Rare Rh phenotypes demonstrate no reactions when the red cells are tested with anti-E, anti-e, anti-C, or anti-c. Genetic material was deleted or rendered nonfunctional at the RHCE site. Red cells that lack C/c or E/e antigens may demonstrate stronger D antigen activity (see Fig. 6.5). Individuals who have the “D-deletion” phenotype may produce an antibody that reacts as a single specificity (anti-Rh17) or separable specificities such as anti-e and anti-C. An individual who produces anti-Rh17 would require D-deleted RBC units if transfusions are necessary. The D-deletion phenotype is written as -D- or D—.

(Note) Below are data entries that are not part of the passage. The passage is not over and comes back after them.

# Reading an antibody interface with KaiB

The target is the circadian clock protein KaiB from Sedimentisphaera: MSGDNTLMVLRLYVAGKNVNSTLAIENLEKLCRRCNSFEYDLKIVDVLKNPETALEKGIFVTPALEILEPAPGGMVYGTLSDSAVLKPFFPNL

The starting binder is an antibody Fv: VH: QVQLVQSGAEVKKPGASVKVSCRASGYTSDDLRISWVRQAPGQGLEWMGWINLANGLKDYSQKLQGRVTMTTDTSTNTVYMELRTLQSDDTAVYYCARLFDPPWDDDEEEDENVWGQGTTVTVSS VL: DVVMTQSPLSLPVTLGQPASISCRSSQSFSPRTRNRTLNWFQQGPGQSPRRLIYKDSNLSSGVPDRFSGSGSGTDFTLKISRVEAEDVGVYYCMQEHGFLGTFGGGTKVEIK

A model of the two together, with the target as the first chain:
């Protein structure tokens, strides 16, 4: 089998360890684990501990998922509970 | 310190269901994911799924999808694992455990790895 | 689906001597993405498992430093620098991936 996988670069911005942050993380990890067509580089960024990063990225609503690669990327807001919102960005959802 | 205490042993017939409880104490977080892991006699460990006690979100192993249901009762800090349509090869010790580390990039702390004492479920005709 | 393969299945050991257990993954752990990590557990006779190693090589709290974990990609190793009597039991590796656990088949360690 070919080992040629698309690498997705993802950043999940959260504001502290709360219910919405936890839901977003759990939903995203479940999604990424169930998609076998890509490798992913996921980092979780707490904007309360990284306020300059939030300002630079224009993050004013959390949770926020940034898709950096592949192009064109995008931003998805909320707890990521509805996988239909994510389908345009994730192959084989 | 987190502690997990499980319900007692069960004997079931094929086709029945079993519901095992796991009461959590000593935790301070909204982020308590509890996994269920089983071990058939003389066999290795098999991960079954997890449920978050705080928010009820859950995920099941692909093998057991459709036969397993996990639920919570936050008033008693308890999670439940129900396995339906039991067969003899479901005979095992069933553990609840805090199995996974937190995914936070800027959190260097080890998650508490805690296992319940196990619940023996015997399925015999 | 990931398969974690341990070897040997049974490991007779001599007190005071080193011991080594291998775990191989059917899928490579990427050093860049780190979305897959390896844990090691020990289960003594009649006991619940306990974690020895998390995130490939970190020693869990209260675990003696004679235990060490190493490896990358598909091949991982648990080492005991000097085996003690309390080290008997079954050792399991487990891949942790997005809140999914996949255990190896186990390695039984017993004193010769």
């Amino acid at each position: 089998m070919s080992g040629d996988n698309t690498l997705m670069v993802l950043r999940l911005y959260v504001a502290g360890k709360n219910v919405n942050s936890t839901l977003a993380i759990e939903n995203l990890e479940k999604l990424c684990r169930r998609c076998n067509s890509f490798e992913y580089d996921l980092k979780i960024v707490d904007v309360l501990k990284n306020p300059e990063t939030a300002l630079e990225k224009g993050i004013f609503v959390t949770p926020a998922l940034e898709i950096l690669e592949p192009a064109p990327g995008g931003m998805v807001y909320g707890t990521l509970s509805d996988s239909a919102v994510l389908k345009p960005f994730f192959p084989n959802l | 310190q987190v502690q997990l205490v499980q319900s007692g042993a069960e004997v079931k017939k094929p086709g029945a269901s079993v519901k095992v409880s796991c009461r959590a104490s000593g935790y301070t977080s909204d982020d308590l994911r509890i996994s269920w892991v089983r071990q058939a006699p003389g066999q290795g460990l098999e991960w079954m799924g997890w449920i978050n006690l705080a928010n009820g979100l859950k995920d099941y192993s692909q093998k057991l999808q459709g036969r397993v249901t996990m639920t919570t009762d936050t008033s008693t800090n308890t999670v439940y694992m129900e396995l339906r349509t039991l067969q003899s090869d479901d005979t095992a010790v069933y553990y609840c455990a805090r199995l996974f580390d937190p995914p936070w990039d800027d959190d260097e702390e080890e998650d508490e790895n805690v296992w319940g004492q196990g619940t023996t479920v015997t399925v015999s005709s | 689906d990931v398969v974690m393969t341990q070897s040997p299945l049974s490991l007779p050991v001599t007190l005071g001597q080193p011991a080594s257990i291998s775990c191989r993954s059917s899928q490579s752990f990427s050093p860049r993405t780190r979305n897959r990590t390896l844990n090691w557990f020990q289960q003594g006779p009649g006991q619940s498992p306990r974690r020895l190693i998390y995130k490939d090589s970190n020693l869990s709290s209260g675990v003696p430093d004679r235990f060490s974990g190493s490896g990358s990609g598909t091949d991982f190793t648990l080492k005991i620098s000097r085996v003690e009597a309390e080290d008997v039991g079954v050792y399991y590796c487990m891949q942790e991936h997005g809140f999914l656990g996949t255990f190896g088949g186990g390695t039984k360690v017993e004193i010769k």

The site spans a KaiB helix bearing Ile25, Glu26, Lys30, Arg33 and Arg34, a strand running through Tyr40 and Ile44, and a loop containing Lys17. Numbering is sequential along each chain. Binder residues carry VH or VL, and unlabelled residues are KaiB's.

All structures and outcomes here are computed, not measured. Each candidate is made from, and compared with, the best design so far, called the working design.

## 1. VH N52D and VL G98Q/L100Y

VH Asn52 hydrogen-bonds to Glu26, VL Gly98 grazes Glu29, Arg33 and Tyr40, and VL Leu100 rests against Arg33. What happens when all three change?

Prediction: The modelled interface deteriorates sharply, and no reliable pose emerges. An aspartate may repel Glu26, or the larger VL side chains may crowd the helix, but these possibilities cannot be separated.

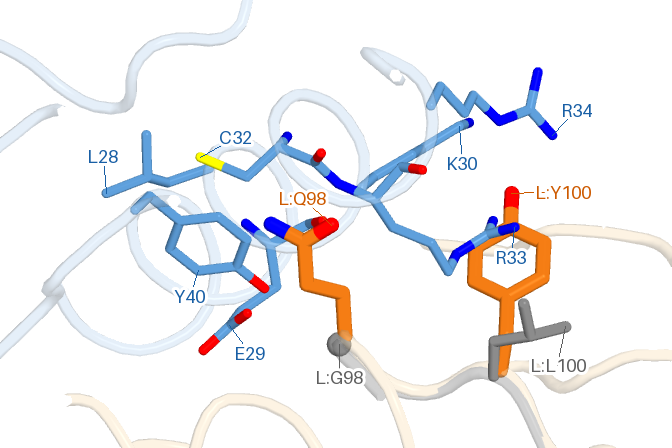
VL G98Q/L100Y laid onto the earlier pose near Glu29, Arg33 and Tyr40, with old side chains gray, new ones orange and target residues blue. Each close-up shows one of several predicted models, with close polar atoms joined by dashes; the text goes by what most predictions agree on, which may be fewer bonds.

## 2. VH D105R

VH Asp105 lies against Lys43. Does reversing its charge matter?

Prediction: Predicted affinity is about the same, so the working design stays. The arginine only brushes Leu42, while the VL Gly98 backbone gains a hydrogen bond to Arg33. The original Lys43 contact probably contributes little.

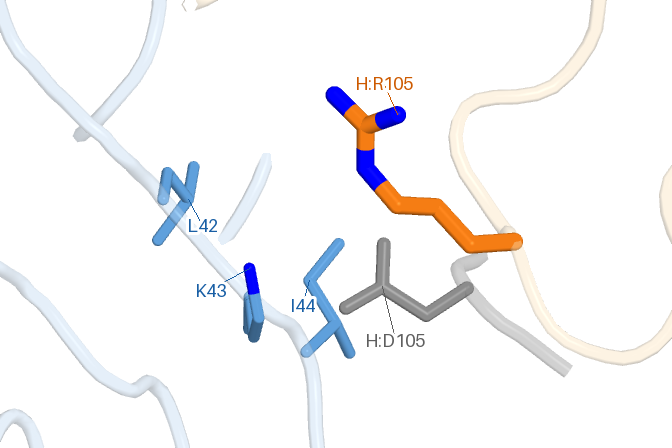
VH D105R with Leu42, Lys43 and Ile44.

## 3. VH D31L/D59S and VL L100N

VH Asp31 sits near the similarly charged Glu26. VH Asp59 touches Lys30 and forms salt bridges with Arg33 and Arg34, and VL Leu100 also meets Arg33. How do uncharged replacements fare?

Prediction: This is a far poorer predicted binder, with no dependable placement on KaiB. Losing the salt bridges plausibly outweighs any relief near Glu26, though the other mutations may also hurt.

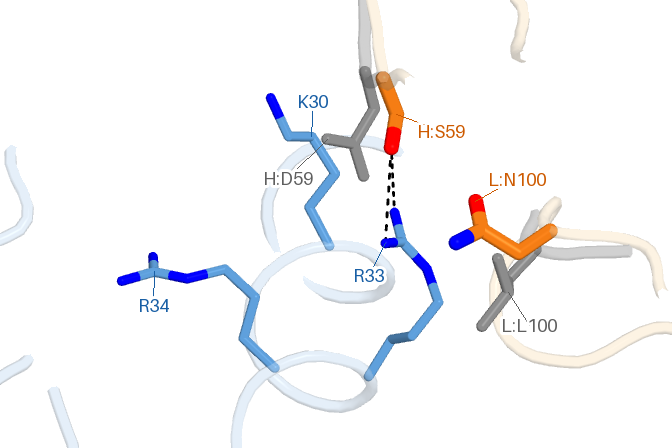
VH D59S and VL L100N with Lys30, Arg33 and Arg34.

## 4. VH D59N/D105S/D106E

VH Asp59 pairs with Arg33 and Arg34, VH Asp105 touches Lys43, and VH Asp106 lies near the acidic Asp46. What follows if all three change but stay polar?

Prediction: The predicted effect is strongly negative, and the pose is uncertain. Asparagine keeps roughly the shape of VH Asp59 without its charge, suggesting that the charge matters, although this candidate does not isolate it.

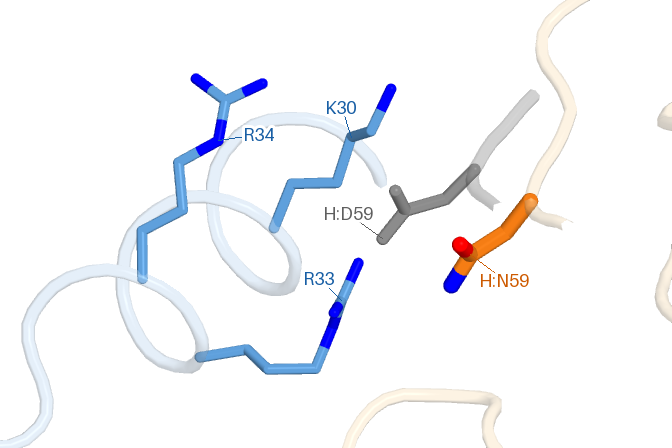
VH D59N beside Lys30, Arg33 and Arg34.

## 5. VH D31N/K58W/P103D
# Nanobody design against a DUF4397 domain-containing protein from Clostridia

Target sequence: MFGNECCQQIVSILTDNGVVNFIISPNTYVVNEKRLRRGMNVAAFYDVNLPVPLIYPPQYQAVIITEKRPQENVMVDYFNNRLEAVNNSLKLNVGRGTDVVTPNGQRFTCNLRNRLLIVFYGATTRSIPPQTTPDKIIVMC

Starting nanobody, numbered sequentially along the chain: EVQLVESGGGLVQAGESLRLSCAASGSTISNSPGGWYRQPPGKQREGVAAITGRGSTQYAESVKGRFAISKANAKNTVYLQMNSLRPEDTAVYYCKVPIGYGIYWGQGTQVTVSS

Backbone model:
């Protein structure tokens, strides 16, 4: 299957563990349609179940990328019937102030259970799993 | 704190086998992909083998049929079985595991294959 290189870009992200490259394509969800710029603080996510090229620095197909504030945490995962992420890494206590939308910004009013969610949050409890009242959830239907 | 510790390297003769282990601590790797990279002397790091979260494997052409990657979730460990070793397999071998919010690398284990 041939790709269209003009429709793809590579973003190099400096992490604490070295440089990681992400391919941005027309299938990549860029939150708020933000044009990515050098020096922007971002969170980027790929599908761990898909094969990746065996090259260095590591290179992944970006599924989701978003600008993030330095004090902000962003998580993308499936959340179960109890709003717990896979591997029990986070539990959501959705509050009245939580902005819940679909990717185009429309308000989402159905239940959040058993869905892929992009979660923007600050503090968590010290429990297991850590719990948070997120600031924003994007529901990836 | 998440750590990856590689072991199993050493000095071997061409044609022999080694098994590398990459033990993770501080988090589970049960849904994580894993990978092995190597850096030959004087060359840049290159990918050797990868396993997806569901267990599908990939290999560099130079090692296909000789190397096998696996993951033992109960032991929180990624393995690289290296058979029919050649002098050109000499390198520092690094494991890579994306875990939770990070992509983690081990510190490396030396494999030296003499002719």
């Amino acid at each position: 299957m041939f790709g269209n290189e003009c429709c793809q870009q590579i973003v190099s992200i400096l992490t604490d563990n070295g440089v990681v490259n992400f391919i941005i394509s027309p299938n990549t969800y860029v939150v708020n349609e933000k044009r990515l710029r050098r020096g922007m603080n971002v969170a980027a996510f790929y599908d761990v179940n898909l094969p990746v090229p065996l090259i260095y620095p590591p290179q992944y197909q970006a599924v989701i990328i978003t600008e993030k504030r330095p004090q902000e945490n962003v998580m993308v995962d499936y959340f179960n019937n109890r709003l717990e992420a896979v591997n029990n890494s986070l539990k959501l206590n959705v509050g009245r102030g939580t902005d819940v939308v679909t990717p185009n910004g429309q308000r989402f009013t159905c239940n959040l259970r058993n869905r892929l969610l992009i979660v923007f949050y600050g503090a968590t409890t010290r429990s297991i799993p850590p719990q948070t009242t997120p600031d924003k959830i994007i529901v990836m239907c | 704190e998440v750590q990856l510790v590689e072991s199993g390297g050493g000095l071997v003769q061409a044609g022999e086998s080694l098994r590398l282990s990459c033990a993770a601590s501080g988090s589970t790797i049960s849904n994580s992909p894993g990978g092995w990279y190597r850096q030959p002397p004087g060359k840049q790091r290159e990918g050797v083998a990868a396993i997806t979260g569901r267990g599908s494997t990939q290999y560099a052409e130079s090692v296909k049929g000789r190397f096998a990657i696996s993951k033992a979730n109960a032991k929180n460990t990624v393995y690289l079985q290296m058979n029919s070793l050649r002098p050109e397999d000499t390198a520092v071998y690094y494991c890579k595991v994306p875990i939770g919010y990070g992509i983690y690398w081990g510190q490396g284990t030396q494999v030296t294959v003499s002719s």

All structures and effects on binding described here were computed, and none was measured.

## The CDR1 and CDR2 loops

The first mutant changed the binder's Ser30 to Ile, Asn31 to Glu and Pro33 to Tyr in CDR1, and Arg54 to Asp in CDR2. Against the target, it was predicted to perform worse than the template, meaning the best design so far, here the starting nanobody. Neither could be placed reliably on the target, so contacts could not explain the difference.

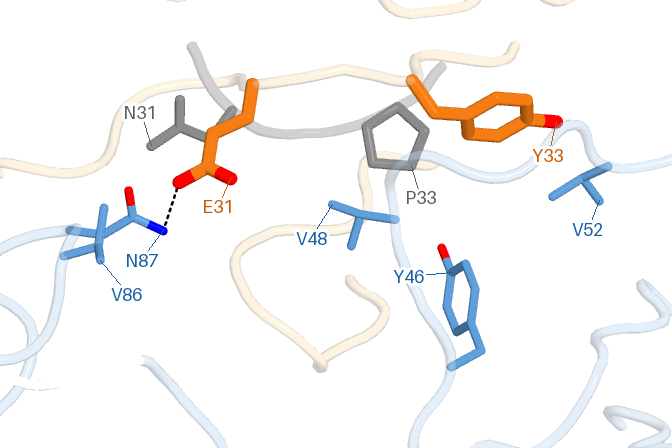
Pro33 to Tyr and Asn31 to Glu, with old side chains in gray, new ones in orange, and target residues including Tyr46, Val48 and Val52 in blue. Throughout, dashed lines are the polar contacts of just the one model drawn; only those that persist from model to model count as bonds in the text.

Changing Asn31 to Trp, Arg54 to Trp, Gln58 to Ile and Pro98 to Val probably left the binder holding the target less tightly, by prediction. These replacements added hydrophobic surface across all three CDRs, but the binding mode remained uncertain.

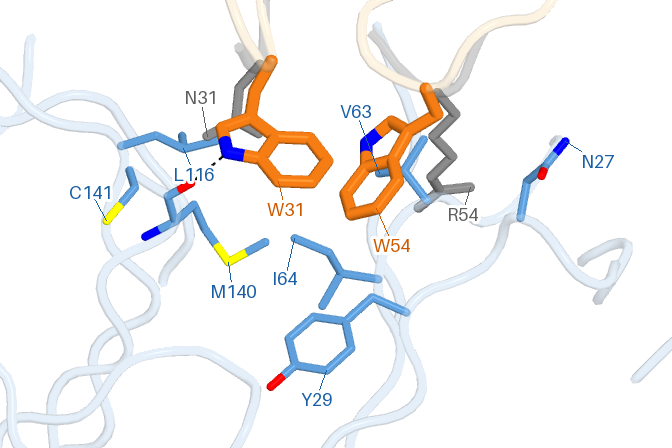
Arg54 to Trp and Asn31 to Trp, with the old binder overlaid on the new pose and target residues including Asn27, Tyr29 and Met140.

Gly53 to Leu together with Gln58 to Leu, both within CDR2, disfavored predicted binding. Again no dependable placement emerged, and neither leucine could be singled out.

The Rh_null phenotype appears to have no Rh antigens and can be produced from two distinct genetic mechanisms. Cells that type as Rh_null have membrane abnormalities that shorten their survival and cause hemolytic anemia of varying severity.²³ Antibodies produced by immunized individuals who lack all Rh antigens may be directed to “total-Rh” (Rh29) or to an individual Rh-antigen specificity. If an anti-Rh29 is detected, Rh_null cells are needed for transfusion. Donations from siblings, autologous donations, and donations from the rare donor registry could be potential sources of compatible RBC units.